Shopping Seville By Jen Karetnick February 26, 2006
Forget the orange trees. They may smell good, look pretty and yield some tasty marmalade, but in the end Seville is all about shoes. Indeed, it's the number one reason for any self-respecting Imelda Marcos to visit this ancient, Moor-designed city. The shops are innumerable, the styles completely contemporary and the prices extraordinary reasonable. Fashionable hoofers will especially want to check out the leather boots in the boutiques along and between Calle Sierpa and Velázques Tetuán.
Seville is an eminently walkable city, so you don't have to sacrifice quality to be near the tempting array of innovative sandals, flats and pumps. Which means you might as well stay at the Moorish-influenced Hotel Alfonso XIII, the finest lodgings in the city. It's about a ten-minute stroll from the goods. For more modern digs, check out Hotel Casa Romano, a brand-new, four-star boutique hotel smack in the center of the city.

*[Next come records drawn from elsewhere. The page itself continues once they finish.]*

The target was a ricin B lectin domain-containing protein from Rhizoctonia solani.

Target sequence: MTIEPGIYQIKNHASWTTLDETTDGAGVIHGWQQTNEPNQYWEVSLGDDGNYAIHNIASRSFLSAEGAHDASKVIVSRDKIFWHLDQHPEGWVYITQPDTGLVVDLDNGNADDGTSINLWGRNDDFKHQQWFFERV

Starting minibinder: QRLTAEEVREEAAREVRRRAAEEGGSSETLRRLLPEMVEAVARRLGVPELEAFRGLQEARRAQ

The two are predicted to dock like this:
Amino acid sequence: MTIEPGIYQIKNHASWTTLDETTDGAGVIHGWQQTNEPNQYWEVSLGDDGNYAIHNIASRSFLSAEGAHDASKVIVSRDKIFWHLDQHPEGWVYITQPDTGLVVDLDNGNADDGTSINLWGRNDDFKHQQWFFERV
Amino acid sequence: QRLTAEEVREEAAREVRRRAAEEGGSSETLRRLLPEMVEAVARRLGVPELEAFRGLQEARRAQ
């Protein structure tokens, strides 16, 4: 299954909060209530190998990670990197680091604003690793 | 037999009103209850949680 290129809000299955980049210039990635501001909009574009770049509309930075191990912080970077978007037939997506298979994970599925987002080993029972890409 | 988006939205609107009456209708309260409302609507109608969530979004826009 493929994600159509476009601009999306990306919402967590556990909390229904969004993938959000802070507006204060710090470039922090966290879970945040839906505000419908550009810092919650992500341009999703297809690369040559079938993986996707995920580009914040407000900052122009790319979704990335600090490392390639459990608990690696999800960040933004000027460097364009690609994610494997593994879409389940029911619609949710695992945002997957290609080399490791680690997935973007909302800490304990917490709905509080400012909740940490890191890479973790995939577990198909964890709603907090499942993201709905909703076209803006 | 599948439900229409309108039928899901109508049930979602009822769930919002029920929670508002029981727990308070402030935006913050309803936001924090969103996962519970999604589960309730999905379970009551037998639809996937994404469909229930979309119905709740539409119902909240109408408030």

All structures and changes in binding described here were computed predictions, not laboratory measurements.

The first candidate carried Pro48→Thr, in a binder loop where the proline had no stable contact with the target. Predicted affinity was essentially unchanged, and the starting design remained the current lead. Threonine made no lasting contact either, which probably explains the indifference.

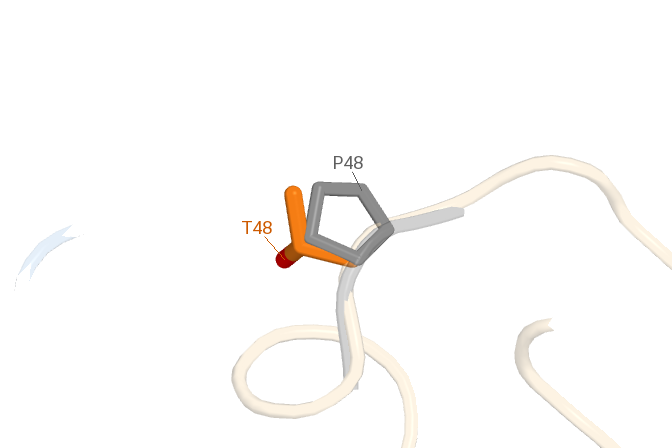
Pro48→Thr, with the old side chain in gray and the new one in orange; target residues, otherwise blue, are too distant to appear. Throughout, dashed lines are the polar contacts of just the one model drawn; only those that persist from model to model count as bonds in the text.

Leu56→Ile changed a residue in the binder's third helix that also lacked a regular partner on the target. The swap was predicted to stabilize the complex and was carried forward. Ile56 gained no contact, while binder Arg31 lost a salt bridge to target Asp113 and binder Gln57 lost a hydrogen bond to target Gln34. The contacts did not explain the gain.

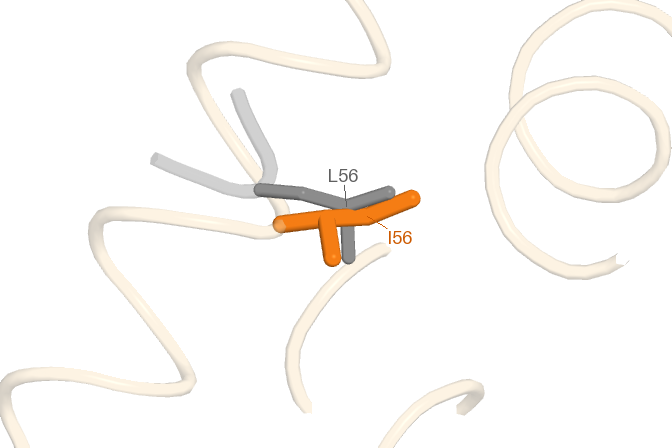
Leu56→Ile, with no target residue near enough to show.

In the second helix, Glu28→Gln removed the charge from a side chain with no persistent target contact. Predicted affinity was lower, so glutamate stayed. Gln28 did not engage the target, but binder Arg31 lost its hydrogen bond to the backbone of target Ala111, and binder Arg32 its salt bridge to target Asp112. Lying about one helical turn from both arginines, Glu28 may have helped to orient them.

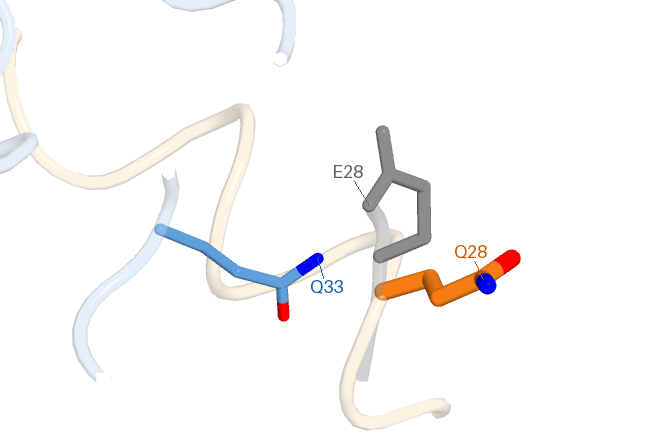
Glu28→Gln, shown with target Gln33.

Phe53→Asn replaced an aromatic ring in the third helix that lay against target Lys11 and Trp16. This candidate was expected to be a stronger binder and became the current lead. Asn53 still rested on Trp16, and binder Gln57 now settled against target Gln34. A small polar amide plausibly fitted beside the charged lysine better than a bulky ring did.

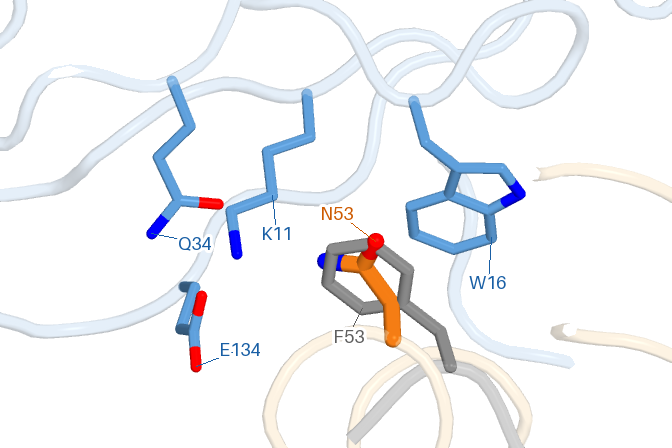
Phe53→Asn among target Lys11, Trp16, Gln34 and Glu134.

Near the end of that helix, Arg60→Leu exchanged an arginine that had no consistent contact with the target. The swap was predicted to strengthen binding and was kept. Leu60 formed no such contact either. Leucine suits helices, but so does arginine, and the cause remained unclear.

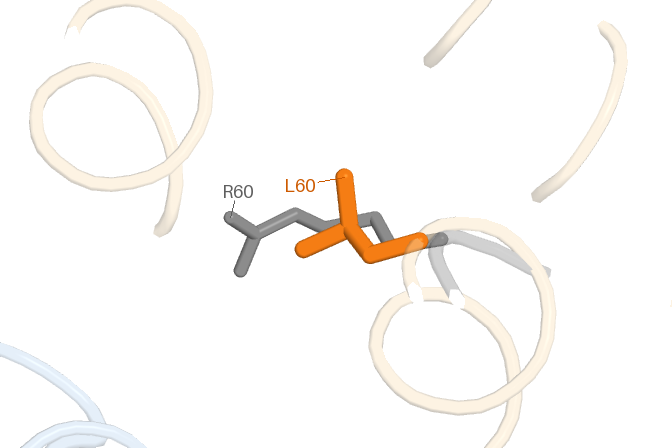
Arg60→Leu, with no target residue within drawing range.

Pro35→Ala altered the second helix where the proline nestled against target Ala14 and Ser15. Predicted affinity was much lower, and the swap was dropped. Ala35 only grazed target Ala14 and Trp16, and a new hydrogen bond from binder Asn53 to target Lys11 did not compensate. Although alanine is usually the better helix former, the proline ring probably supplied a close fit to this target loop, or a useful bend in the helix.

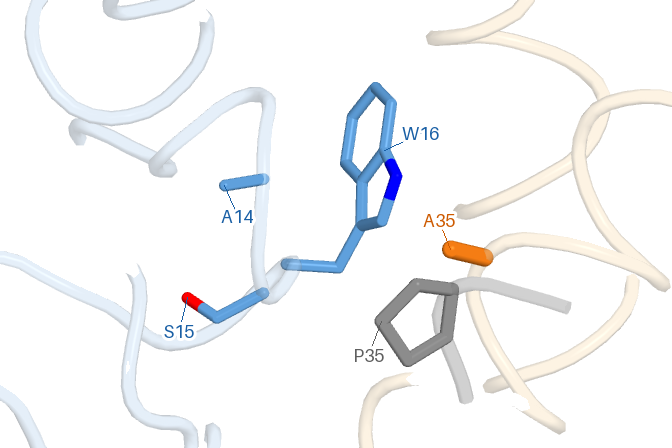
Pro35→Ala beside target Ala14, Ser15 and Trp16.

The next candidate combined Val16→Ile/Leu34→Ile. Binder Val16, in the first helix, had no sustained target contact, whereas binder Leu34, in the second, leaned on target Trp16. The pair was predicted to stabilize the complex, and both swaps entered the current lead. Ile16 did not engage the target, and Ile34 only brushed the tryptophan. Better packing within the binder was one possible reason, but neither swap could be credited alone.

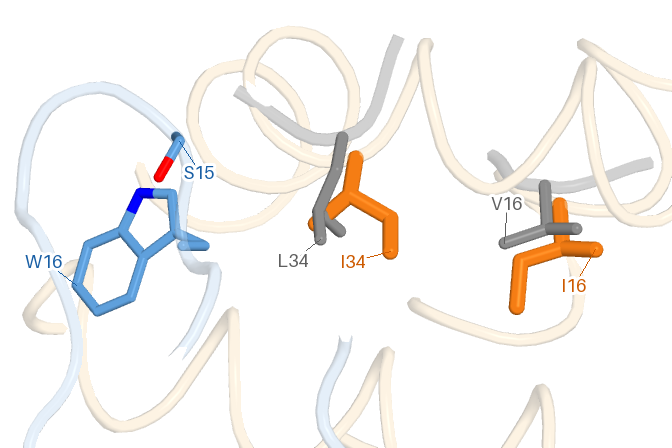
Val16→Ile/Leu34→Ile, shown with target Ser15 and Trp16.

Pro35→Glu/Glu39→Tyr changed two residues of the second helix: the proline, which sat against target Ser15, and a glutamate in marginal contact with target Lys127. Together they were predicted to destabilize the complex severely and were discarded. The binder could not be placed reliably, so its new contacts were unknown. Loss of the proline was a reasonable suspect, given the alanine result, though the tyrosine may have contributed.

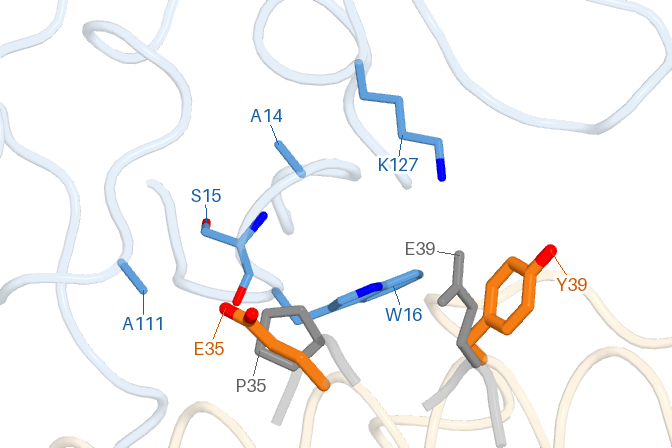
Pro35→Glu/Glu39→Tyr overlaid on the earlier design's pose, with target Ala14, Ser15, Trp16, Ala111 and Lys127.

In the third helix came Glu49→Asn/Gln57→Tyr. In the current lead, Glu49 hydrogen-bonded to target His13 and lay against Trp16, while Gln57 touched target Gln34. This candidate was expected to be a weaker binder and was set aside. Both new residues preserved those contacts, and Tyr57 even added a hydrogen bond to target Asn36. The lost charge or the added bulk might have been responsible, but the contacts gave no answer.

As for nutrition, the city's wide variety of tapas bars can keep even the most lackadaisical shopper going. But one word of advice: Siesta. It's strictly observed here between the hours of 2:00 and 5:00 p.m. If you couldn't tear yourself away from the last boutique on Sierpa in time, don't worry. Just head to the nearby Horno de San Buenaventura on Avenida de la Constitución, one of the rare cafés that stays open, and refuel for a new round of cobblestone-tapping.